El testimonio de estos mártires de los primeros siglos nos ilumina también a nosotros, creyentes en pleno siglo XXI. Ningún edicto imperial nos prohíbe formar comunidades y celebrar la Eucaristía en el día del Señor. Pero vivimos inmersos en una cultura que, cada vez más, va achicando el espacio no sólo para Dios, sino también para el encuentro genuino con los demás, para la comunidad. Hay una mentalidad que nos amenaza ya no desde fuera sino desde dentro: una mentalidad de consumo y descarte; una mentalidad de interés egoísta y de indiferencia que no tiene tiempo ni encuentra valor en el encuentro gratuito, gozoso, libre, con los demás y con Dios; la mentalidad de un individualismo cada vez más exacerbado e intransigente… La Eucaristía nos invita a redescubrir otra lógica, otro estilo, otras prioridades.

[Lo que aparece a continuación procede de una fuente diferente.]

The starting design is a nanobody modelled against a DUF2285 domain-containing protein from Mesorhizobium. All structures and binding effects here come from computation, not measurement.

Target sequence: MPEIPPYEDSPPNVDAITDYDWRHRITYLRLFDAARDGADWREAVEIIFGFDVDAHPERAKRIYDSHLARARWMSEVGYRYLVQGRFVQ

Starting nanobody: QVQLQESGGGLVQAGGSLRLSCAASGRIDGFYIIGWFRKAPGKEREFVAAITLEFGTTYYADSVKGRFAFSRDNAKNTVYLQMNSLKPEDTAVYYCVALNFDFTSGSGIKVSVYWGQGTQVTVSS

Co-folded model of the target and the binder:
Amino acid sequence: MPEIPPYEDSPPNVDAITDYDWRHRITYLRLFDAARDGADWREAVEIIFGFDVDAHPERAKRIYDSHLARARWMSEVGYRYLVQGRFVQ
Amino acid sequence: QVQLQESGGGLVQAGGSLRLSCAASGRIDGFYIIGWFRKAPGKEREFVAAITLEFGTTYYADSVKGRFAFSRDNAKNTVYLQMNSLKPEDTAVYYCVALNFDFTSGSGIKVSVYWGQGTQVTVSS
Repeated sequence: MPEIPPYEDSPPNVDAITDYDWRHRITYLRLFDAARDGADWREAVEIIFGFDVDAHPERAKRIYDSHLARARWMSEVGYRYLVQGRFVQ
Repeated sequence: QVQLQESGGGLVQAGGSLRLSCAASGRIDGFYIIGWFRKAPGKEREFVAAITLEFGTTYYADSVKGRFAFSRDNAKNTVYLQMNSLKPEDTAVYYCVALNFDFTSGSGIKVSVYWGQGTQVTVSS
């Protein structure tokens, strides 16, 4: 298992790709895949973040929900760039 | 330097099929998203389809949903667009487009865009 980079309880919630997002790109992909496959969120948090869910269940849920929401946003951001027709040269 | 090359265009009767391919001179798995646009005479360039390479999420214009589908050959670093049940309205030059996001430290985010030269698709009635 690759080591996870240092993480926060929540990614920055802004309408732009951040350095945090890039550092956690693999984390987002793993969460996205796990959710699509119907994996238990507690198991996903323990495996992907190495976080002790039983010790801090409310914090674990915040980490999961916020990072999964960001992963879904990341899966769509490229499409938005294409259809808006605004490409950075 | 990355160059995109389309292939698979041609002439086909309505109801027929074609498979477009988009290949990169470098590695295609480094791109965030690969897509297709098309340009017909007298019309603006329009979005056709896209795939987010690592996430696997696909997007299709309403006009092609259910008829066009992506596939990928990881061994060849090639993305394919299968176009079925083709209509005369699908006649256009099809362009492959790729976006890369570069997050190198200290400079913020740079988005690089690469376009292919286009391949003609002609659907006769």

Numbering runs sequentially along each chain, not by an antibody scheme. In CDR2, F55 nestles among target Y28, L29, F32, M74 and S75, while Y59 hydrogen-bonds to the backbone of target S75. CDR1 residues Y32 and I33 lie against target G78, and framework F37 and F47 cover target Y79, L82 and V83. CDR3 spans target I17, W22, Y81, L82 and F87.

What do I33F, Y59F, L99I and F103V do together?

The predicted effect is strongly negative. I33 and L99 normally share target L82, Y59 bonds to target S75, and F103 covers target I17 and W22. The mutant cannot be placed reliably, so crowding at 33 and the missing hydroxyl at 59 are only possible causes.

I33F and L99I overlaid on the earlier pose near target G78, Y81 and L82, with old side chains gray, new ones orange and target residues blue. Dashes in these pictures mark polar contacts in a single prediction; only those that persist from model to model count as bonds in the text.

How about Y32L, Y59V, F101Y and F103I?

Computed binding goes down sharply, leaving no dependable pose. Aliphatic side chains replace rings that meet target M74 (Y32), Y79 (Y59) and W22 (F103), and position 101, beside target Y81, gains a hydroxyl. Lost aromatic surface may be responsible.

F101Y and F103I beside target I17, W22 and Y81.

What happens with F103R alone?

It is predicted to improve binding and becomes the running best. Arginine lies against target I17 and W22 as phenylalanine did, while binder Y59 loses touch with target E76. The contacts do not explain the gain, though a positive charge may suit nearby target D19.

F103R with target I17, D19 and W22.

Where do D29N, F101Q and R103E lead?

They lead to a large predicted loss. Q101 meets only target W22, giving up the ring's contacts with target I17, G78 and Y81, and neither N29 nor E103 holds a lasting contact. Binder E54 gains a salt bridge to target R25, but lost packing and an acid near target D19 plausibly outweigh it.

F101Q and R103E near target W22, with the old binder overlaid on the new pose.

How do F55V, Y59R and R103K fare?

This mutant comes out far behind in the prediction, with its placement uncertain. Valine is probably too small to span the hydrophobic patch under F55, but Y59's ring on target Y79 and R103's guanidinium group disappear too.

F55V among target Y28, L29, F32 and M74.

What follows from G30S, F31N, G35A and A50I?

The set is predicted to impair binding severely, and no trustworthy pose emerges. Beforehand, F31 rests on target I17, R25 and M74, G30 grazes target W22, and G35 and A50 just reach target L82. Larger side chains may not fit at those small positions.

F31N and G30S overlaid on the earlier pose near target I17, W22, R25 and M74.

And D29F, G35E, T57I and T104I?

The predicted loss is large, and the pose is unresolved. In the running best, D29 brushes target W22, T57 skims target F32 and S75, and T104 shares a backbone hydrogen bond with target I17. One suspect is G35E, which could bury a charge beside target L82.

El año pasado, para la fiesta de Pentecostés, les escribí las orientaciones pastorales para este trienio. Allí los invité a revitalizar la vida de nuestras comunidades. Estoy convencido que tendremos frutos fecundos, si tomamos como fuente una celebración cada vez más auténtica de la Eucaristía. No me refiero aquí a devociones ni actos piadosos, no hablo de prescripciones rituales ni observancia de rúbricas. Me refiero a redescubrir la conciencia de que, sin este encuentro con el Señor y con los otros, no podemos vivir. Al menos, no como cristianos.

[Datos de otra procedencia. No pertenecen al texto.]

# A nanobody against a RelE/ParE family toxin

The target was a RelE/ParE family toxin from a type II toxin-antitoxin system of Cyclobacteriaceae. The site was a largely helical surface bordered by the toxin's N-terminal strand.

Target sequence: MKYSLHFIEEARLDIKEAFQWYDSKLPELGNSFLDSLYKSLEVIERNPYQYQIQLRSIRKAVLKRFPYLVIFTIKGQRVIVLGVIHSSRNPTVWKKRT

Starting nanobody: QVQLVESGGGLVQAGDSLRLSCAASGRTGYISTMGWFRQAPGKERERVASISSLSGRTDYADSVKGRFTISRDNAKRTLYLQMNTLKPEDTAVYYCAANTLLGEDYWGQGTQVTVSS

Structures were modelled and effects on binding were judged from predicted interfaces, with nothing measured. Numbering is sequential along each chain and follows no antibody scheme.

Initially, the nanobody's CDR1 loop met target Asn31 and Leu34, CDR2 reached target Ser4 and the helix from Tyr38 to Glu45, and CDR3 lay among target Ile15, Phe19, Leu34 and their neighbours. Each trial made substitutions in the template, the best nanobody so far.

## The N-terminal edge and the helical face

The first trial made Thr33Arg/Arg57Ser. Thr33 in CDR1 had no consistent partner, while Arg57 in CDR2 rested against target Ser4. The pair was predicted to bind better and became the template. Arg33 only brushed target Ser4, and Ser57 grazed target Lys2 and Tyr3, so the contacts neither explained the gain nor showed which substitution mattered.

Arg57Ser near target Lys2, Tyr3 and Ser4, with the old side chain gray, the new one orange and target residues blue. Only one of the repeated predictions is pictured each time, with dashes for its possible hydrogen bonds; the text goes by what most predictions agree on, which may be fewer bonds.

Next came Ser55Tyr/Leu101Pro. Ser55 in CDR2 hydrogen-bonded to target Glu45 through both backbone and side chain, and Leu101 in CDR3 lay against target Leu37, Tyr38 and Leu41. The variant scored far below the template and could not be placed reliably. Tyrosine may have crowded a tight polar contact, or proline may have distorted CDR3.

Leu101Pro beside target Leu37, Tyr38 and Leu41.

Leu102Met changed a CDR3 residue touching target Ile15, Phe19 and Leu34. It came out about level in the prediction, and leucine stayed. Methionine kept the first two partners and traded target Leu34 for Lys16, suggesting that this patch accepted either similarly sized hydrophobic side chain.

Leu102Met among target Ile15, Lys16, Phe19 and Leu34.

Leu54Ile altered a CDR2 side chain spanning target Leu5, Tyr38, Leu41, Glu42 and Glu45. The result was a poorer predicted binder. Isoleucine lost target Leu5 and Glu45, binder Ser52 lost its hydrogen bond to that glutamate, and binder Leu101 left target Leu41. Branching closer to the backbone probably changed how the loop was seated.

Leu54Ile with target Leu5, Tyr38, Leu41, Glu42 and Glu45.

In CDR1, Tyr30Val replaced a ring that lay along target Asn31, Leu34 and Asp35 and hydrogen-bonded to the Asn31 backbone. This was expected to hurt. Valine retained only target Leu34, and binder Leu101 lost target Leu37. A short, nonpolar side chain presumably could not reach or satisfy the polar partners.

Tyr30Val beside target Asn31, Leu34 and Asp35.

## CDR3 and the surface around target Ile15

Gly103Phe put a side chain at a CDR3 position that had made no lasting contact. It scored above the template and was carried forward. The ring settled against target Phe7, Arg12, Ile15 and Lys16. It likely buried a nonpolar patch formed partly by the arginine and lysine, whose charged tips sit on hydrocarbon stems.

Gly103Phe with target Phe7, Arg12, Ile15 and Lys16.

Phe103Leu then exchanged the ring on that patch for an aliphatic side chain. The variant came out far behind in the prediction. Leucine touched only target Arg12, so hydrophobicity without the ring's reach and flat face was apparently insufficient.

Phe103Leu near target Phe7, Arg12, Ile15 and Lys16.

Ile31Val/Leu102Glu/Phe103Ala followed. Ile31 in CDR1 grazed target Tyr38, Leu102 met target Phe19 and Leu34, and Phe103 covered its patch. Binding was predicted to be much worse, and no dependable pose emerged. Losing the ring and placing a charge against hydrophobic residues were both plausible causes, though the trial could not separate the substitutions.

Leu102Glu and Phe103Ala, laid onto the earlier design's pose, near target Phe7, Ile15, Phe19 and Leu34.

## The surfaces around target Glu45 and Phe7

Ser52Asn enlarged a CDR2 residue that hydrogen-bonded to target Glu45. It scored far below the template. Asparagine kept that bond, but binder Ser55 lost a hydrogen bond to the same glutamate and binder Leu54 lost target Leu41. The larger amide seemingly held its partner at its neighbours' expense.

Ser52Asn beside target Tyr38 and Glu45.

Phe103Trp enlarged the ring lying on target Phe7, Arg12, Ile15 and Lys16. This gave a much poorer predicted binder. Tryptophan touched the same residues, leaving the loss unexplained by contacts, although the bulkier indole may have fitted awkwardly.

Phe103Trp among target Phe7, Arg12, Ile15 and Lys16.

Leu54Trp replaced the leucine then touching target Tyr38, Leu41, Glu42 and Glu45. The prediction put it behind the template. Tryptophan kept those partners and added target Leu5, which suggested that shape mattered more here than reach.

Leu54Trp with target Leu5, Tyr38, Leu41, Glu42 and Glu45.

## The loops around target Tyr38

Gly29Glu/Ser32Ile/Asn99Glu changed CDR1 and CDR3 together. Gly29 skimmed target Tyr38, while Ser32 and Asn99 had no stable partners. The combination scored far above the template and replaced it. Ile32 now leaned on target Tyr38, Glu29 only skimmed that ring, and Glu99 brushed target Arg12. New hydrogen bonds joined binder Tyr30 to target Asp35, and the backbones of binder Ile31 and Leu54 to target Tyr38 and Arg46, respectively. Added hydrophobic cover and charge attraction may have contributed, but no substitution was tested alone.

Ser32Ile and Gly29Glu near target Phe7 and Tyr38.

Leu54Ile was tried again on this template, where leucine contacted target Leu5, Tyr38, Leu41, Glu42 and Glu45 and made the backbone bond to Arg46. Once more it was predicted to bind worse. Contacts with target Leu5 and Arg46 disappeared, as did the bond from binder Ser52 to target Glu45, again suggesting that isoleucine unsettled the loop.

A las orientaciones pastorales del año pasado, les hago este subrayado: celebremos la Eucaristía como «fuente y cumbre» de nuestra vida para ser verdaderos peregrinos de la esperanza. No hay mejor modo de revitalizar las comunidades que celebrando cada vez con mayor autenticidad la Eucaristía. No les pido multiplicar celebraciones y horarios, sino optimizar lo que celebramos; enriquecer con mayor participación, embellecer y animar; persuadir al pueblo de Dios y convencernos íntimamente de la importancia y la belleza de encontrarnos, aun saliendo de nuestras comodidades, en torno a la misma mesa de la Palabra y el Pan de Vida. El papa Francisco ha insistido en esto desde el inicio de su ministerio; pero hoy quisiera recordar unas palabras de Benedicto XVI precisamente en una celebración de la solemnidad del Corpus Christi: «Sólo podemos encontrar a Cristo junto con todos los demás. Sólo podemos recibirlo en la unidad. No podemos comulgar con el Señor, si no comulgamos entre nosotros. Si queremos presentaros ante él, también debemos ponernos en camino para ir al encuentro unos de otros».

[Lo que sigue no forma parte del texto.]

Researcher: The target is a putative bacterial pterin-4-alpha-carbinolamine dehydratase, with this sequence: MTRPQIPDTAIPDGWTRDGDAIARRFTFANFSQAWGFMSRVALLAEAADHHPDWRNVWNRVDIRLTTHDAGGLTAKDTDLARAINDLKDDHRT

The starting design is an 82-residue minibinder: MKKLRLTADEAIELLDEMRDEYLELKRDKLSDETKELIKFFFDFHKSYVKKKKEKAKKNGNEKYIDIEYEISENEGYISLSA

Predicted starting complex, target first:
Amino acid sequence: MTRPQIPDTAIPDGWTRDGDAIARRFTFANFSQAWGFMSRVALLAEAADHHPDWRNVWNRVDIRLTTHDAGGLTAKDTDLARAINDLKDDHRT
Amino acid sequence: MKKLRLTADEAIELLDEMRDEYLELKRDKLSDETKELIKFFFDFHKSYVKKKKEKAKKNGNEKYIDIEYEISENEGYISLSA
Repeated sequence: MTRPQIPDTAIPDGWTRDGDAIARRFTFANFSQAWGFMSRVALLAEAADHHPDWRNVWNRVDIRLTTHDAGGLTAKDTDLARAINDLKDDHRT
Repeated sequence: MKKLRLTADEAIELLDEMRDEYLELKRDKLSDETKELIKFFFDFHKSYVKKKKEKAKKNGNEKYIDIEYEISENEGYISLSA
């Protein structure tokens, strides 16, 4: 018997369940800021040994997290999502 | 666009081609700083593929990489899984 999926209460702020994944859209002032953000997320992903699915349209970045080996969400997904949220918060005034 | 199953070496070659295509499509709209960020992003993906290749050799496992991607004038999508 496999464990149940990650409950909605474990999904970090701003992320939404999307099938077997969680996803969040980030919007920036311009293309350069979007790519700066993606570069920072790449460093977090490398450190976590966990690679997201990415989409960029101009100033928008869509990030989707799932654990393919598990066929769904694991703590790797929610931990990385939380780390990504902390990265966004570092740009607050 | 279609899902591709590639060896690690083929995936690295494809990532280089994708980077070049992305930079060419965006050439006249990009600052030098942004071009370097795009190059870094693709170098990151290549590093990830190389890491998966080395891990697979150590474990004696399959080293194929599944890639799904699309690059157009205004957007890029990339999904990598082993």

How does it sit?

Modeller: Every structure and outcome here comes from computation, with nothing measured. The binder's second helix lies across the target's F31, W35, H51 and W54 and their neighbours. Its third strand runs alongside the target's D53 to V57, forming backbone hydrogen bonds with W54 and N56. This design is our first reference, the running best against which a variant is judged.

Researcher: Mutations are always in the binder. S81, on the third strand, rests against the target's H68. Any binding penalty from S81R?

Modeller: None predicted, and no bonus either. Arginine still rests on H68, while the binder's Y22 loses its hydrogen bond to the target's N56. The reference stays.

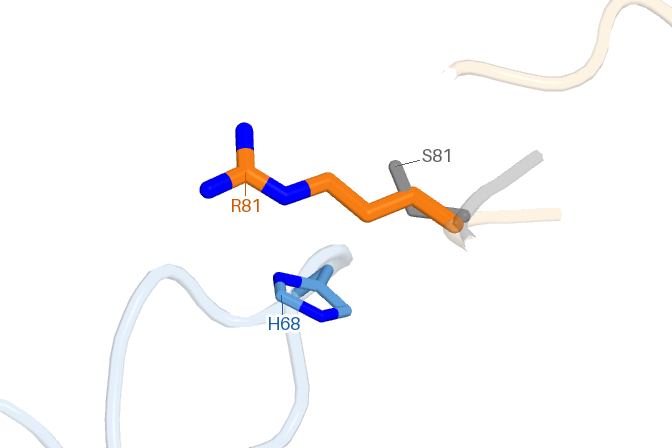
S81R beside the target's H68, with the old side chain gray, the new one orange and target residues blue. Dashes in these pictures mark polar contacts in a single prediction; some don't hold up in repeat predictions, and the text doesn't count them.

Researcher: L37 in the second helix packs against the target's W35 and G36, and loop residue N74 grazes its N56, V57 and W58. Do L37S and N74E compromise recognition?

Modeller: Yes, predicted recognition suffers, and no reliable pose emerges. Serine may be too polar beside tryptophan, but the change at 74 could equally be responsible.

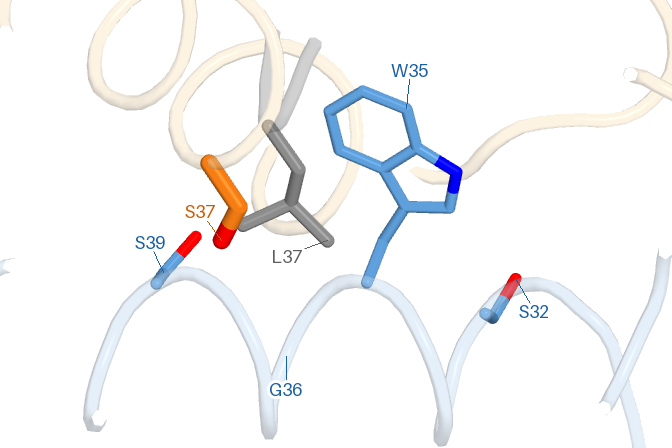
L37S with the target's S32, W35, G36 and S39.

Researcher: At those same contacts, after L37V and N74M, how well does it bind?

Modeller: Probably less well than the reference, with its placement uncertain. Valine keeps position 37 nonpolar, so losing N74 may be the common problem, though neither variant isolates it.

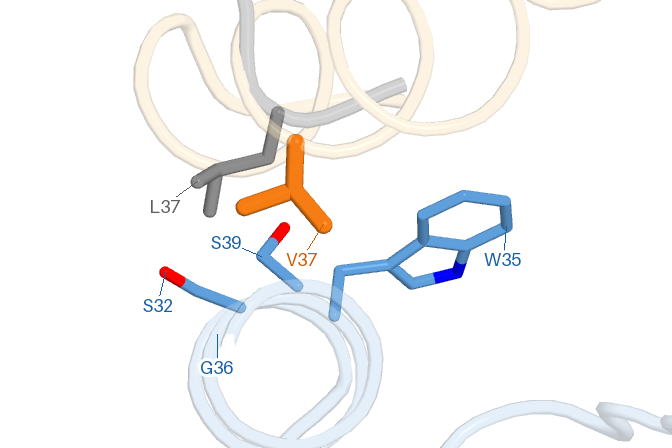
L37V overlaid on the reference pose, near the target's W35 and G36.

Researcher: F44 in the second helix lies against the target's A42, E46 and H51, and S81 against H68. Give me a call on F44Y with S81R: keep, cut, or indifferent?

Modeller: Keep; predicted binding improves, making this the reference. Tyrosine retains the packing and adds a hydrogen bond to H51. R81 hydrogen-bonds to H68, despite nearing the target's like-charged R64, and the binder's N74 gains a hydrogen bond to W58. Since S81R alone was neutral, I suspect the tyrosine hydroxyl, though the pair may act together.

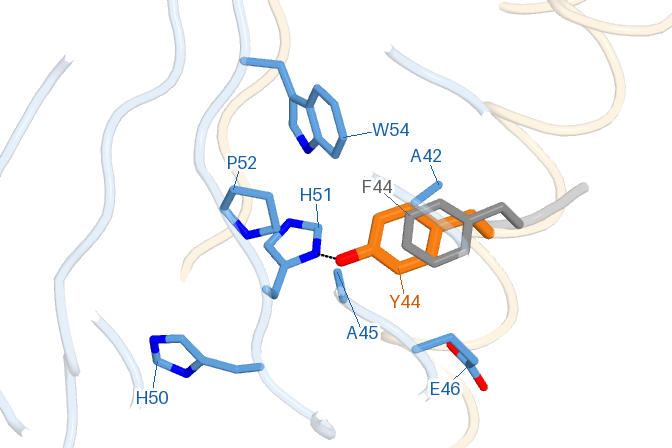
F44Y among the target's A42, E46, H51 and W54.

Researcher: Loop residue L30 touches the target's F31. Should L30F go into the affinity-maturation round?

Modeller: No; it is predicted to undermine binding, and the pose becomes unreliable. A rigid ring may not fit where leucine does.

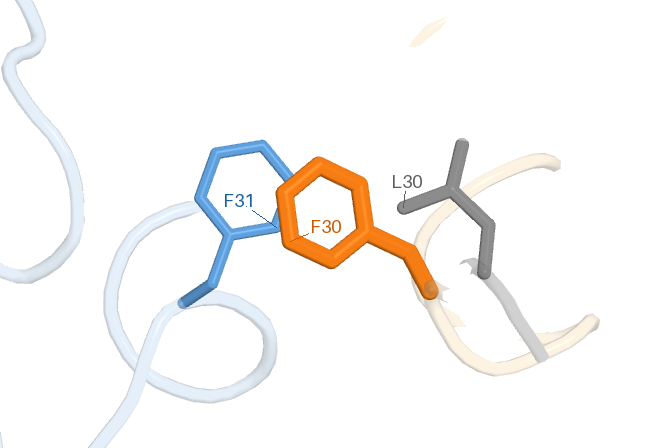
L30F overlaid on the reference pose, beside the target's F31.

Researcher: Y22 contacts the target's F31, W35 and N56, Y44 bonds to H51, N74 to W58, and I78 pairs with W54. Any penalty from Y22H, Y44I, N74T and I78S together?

Termino con una palabra de gratitud dirigida a ustedes, queridos sacerdotes de nuestra Diócesis. En algún sentido, sin el ministerio de ustedes, muchas comunidades quedarían sin el alimento de la Eucaristía. Yo quiero agradecerles, en nombre y junto al Pueblo de Dios, los enormes esfuerzos que hacen para distribuirse lo mejor que pueden entre las comunidades. Sé del cansancio y, muchas veces, incluso del maltrato que sufren. Por eso, no solo es el agradecimiento, sino también el reconocimiento por el servicio abnegado que están haciendo en la Iglesia.

«Glorifica a tu Salvador». Con esas palabras comencé mi homilía; con ese espíritu, los invito a redescubrir la belleza del encuentro en el que Cristo sigue ofreciéndonos su Cuerpo y Sangre para ser, en el hoy de Lanús y Avellaneda, testigos de comunión, peregrinos de esperanza y portadores de la alegría del Evangelio. Es bueno que digamos juntos, entonces: Alabado sea el Santísimo Sacramento del altar, sea por siempre bendito y alabado.